Constantly threatened militarily, it has produced effective anti-missile defense systems for population centers, for airplanes, ships, and for military vehicles. It is constantly upgrading the quality of its military engines and its intelligence capabilities. Its company start-ups are launched on the world’s exchanges and are being purchased by corporate buyers every month. The U.S. invests billions in its technology and receives many times its investment back as savings to the U.S. taxpayer every year.

We do not know exactly what it is that is the origin of this comparative out-performance. Maybe there is an element of survival of the fittest at work. Maybe it is the cultural imperative to strive for educational attainment that yields benefits. Maybe it comes from centuries of belief in a common destiny that has driven Jews to a sense of responsibility for the well-being of their fellows. That has metamorphosed into an interest in service to humanity as a whole. That might explain the emphasis in career choices that speak to this. Maybe it is the tradition of persistence in the face of obstacles knowing that we often have not had a choice but to keep trying when we faced obstacles to our survival? Who knows?

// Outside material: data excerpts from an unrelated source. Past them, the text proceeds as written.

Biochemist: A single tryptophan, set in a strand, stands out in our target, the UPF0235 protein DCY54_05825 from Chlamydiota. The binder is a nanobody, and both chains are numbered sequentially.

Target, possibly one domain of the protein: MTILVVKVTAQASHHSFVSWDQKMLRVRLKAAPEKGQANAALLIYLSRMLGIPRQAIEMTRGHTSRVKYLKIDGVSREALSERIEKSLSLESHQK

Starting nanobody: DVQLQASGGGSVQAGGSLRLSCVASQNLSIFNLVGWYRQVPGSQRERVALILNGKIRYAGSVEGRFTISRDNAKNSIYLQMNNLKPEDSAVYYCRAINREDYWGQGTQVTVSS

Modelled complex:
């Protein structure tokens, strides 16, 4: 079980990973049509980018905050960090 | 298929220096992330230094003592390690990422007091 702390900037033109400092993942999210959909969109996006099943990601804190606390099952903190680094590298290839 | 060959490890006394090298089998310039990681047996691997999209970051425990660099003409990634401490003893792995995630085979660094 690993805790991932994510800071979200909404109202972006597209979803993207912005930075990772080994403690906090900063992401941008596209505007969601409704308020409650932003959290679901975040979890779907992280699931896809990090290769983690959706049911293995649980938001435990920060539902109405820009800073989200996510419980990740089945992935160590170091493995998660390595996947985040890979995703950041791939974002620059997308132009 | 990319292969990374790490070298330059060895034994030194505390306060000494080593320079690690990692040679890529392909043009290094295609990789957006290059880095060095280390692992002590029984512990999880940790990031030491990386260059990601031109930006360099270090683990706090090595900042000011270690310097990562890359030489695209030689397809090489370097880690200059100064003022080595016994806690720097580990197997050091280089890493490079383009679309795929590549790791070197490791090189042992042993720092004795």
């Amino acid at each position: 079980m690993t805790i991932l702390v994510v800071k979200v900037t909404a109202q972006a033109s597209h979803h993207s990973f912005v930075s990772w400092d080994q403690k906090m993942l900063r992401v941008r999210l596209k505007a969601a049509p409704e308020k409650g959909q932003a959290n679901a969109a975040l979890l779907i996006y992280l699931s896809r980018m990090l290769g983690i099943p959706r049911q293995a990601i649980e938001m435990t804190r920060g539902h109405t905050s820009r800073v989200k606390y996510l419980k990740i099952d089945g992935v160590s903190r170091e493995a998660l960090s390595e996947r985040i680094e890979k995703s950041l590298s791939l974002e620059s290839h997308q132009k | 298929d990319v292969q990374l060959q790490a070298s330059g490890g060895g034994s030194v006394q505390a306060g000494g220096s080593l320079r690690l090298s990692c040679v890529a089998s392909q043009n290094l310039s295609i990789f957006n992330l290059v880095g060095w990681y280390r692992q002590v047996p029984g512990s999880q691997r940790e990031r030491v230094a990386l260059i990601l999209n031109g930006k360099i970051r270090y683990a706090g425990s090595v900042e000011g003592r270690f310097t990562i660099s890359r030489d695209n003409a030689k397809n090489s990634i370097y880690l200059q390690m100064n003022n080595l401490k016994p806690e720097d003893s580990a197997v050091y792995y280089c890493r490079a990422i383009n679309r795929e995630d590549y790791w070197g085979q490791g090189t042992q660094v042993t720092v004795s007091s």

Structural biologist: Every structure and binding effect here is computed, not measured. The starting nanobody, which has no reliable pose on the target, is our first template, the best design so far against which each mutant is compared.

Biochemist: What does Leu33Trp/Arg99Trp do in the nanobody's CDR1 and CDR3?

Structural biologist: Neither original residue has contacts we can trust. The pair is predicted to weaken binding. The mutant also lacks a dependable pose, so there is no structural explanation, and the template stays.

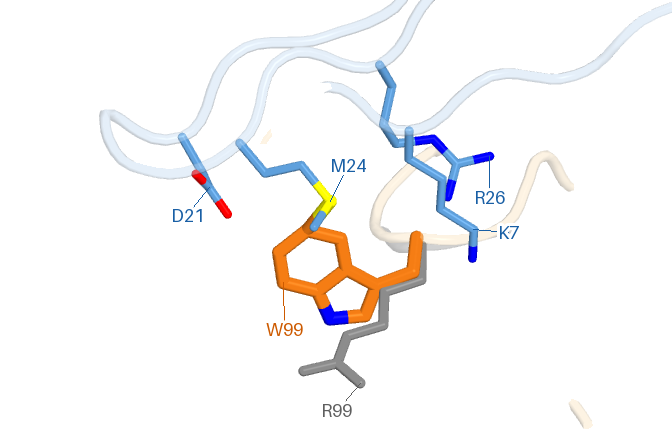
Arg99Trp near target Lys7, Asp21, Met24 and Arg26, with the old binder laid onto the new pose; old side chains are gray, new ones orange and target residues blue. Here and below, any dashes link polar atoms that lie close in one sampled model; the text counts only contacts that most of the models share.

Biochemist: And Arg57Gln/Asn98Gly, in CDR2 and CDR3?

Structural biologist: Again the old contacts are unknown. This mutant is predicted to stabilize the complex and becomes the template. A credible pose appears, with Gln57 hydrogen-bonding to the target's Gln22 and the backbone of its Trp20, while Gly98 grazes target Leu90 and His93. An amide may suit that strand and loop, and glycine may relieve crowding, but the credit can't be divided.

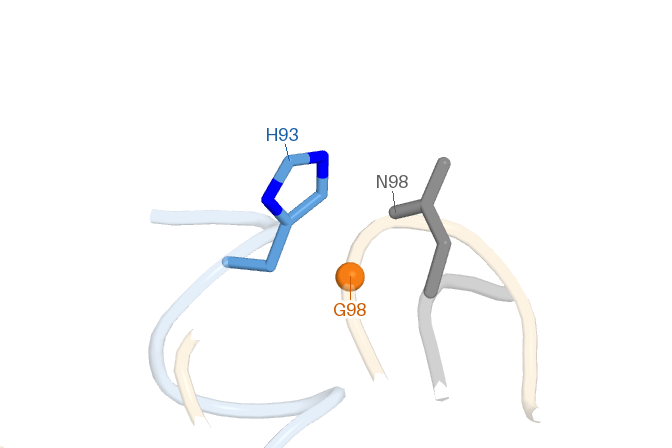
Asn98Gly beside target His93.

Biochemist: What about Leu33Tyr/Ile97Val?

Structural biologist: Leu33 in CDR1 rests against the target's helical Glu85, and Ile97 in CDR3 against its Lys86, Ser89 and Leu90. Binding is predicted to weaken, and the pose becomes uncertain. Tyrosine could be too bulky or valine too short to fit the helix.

What I know, is that humanity benefits from a precious resource that may be a necessity for the world’s common good, the existence of the Jews. The dynamism of this tiny fraction of the world population deserves to be recognized for what it is, and what it could be, if properly appreciated. It has been interesting to note that a number of Arab countries, formerly sworn enemies, have signed the Abraham Accords so they can draw some benefits from this resource. A word to the wise!